8 Things You Need to Know About the COVID-19 Vaccine

The Road to Immunity: A Vaccine Update 8 things you need to know

Associated Industries of Massachusetts convened three experts (Click Here) Tuesday to discuss the medical, legal and political implications of the COVID-19 vaccine. The discussion, moderated by AIM Executive Vice President of Government Affairs Brooke Thomson, included Dr. Michael Collins, Chancellor of the University of Massachusetts Medical School; Kevin Cranston, Assistant Commissioner, Massachusetts Department of Public Health; and Maura McLaughlin, Employment Law Partner, Morgan, Brown & Joy.   Here are 8 key points from the discussion.

The science behind the vaccines is extraordinary

  • Medical profession has been working on this ‘type’ of virus for years
  • Speed of approval has not impacted safety or effectiveness of the vaccines

The best vaccine for you is the one you’re able to get

  • 154 potential vaccines are being tested worldwide
  • 21 are in Phase 1 safety testing
  • 10 are in Phase 3 testing

It will take some time for the country to achieve herd immunity and economic stability

  • Won’t happen until 250 million people are vaccinated or have had the disease
  • Between 70-80 percent of the population needs to be vaccinated
  • Until we achieve herd immunity, rapid testing is critical to keeping businesses and the economy going
  • Even with a vaccine, it will take time to get the economy back to pre-crisis levels

The Commonwealth has prioritized distribution of the vaccine based on three core principles

  • Preventing serious illness, complications and deaths associated with the virus
  • Preserving the health-care infrastructure, including clinicians and institutions, so they are able to meet the needs of the public
  • Achieving health equity in communities that are disproportionately impacted by the virus (particularly communities of color)

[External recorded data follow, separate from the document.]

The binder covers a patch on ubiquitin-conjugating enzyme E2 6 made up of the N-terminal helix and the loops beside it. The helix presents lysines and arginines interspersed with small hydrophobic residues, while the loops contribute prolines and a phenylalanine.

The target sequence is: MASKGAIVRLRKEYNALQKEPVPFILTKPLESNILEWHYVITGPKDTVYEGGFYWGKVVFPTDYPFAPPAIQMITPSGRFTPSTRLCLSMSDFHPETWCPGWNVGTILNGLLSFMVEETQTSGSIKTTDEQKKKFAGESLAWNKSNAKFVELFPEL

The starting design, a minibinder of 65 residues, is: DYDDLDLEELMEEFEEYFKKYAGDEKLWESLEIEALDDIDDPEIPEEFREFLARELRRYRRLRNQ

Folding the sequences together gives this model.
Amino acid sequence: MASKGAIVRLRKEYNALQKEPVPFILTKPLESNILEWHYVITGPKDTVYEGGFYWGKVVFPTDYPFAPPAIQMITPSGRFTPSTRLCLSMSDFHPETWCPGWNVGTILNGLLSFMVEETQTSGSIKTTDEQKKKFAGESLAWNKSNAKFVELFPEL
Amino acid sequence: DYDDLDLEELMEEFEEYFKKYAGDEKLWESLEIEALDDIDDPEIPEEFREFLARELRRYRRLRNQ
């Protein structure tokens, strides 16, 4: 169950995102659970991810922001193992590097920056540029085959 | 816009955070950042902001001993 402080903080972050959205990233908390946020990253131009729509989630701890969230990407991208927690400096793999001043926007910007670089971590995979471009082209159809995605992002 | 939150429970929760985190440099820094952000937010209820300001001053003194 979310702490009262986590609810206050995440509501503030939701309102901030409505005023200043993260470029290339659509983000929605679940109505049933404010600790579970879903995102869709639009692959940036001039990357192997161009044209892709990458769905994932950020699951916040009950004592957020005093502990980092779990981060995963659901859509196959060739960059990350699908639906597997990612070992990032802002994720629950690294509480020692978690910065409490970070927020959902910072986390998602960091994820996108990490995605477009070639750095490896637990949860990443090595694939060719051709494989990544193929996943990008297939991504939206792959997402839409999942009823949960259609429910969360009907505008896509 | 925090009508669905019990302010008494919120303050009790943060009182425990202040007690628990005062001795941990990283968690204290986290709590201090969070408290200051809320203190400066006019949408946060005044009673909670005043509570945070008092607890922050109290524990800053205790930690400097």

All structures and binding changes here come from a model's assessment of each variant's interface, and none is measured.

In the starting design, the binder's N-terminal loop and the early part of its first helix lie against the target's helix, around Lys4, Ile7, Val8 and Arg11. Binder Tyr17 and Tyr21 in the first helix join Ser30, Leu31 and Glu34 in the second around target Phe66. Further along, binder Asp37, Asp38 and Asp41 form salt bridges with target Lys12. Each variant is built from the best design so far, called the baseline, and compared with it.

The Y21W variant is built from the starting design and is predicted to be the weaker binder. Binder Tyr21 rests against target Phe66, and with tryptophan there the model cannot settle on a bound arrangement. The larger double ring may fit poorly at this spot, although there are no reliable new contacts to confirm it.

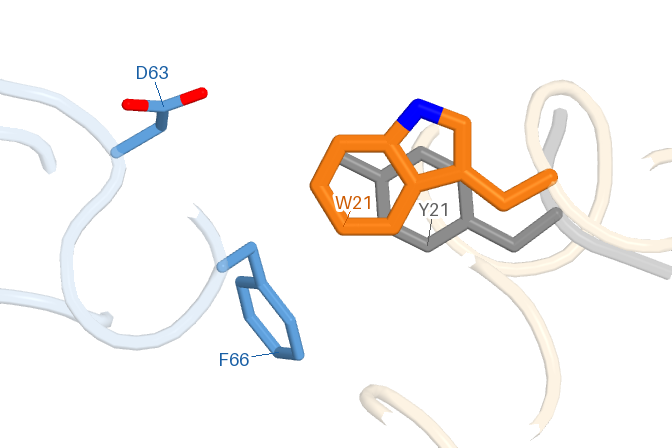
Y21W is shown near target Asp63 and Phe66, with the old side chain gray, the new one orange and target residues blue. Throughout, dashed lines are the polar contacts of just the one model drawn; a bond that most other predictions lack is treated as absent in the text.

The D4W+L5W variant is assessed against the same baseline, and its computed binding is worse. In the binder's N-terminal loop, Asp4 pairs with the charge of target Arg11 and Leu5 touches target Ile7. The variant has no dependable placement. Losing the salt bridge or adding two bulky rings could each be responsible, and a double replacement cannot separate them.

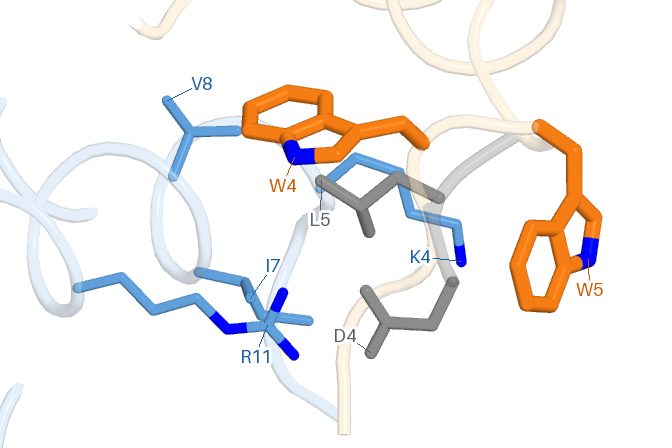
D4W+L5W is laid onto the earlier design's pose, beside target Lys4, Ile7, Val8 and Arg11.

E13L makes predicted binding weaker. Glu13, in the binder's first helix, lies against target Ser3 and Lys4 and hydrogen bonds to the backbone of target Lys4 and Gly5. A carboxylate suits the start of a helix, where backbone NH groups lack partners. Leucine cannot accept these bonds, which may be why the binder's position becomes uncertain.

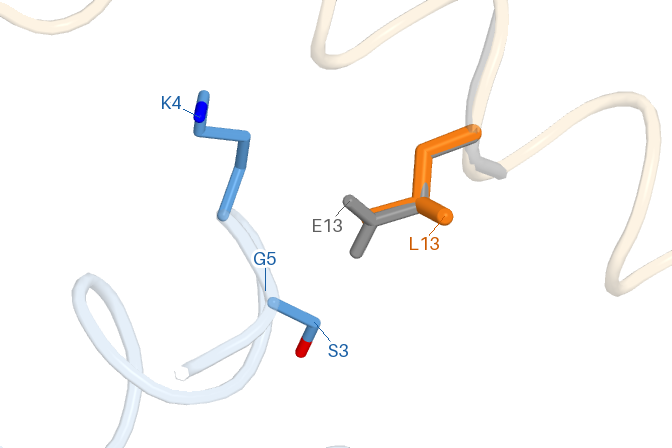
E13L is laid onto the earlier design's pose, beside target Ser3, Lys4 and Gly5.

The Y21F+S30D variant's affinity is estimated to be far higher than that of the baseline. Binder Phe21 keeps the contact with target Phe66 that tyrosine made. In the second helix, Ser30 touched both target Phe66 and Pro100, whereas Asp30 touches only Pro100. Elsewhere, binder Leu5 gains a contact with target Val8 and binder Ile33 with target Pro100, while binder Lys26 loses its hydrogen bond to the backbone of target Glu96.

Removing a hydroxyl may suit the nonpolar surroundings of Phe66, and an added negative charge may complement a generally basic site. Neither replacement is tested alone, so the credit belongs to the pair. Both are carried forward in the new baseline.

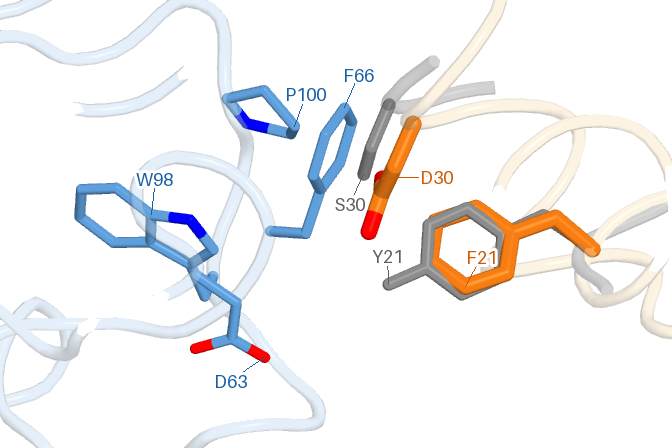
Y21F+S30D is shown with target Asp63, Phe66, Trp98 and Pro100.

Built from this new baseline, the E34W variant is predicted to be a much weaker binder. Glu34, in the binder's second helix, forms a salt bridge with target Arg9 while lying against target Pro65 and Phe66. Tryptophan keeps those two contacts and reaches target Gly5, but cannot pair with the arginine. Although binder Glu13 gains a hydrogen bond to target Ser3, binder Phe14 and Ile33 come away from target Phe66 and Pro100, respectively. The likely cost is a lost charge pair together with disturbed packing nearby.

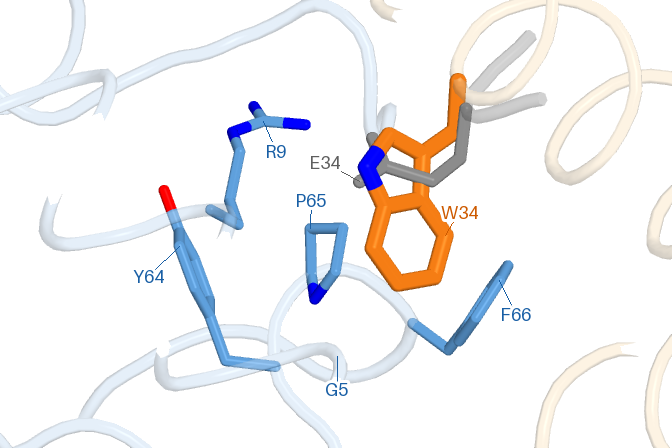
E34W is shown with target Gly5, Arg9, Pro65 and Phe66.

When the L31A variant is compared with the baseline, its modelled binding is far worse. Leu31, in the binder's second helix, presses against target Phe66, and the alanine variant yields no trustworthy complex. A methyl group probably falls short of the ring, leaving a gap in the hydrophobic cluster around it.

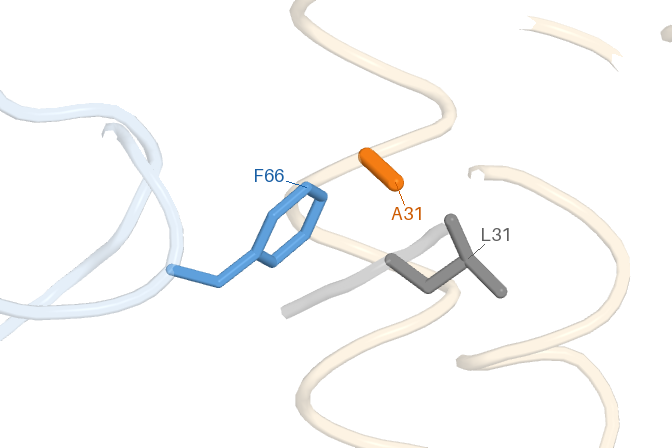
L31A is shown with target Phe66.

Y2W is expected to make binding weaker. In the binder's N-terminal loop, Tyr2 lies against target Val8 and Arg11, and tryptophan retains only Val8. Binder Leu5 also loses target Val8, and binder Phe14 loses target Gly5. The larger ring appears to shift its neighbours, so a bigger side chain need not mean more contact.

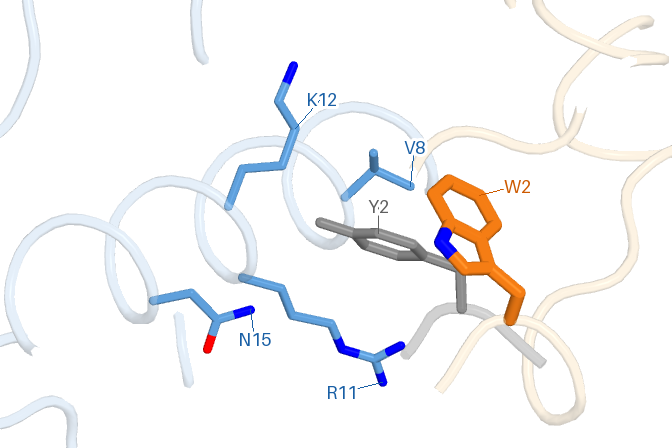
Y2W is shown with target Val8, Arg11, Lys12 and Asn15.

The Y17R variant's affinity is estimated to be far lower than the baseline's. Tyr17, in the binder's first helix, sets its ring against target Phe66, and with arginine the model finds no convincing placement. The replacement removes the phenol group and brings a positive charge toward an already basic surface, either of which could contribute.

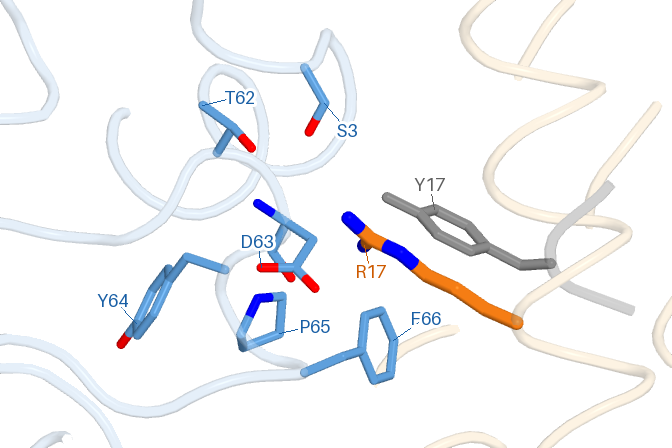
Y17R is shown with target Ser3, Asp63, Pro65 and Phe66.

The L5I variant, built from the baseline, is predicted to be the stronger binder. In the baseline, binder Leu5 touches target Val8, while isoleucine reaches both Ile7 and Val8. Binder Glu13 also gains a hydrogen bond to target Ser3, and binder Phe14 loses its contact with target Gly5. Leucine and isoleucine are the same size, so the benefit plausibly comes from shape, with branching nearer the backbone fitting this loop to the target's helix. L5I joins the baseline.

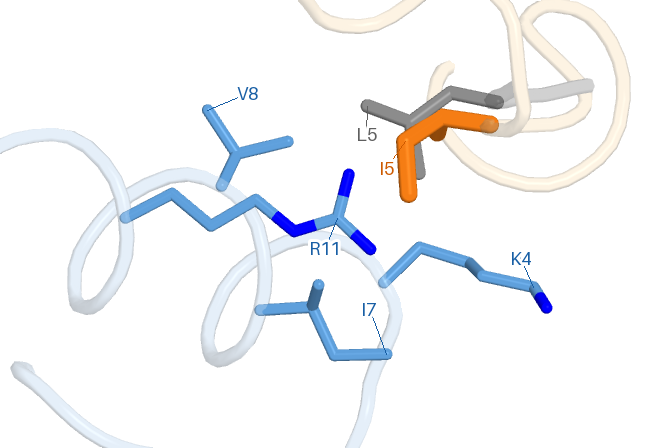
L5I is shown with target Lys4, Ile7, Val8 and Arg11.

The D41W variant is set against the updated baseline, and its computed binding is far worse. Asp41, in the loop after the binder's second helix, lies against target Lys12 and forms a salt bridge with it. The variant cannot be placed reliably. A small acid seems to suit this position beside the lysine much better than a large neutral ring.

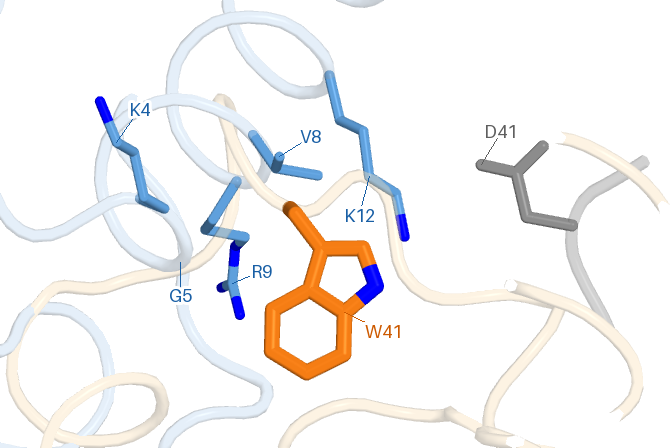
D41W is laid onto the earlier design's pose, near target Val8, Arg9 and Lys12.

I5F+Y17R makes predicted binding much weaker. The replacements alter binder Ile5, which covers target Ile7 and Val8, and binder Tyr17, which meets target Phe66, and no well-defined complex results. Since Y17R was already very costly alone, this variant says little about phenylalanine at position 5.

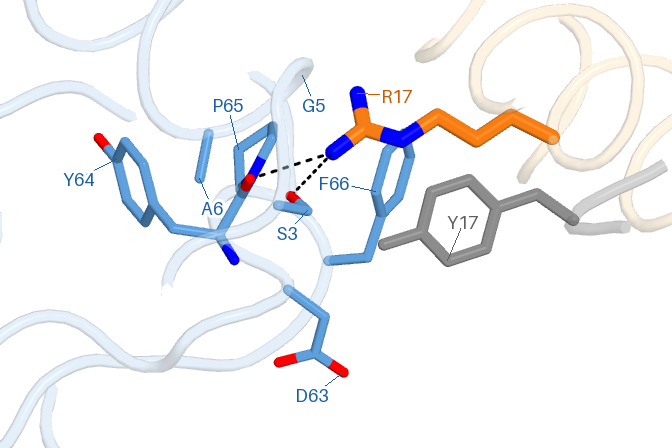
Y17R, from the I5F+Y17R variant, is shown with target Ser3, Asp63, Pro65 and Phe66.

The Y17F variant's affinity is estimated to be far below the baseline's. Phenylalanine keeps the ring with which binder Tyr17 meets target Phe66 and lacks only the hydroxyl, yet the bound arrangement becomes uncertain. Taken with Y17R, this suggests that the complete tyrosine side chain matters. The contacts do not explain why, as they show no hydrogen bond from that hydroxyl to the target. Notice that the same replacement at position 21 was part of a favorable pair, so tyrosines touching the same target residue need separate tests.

Massachusetts will distribute vaccines in three phases

  • Phase 1 (Now -Feb 2021)   Clinicians/non-clinicians, health environments, food services where people are receiving care. Long-term care facilities. First responders. Congregate facility workers. Home-based health care workers.
  • Phase 2 (Feb 2021- April 2021)- Individuals with two or more co-morbidities. Industries and critical work areas: education, transit, grocery, utilities, food and agriculture, sanitation, public health. Adults 65 years of age and older. People with one co-morbidity.
  • Phase 3 (April 2021 – June 2021) – Remainder of the commonwealth, which is approximately 50 percent of the population

Employers should be prepared to respond to employees who decline the vaccine and ask for an accommodation under the Americans with Disabilities Act or Title VII of the Civil Rights Act

  • Need to be prepared to engage in a dialog to determine reasonability of request

We are unlikely to return to “normal” before 2022

  • Need to continue current practices of self-certification at work, social distancing, hand washing, and mask wearing.
  • Until we achieve herd immunity, rapid testing is critical to keeping businesses and the economy going
  • Even with a vaccine, it will take time to get the economy back to pre-crisis levels

Employers should be prepared to employ best practices

  • Be prepared with information
  • Continue to communicate, train and reinforce other steps employers and employees can take to protect each other, customers, and the communities such as continued screening, fitness for duty programs, and contract tracing.
  • Be prepared to respond to employees who ask for an accommodation under the Americans with Disabilities Act or Title VII of the Civil Rights Act or religious exemptions
  • Be prepared to engage in an interactive dialog with employees keeping in mind state and federal guidance or court rulings.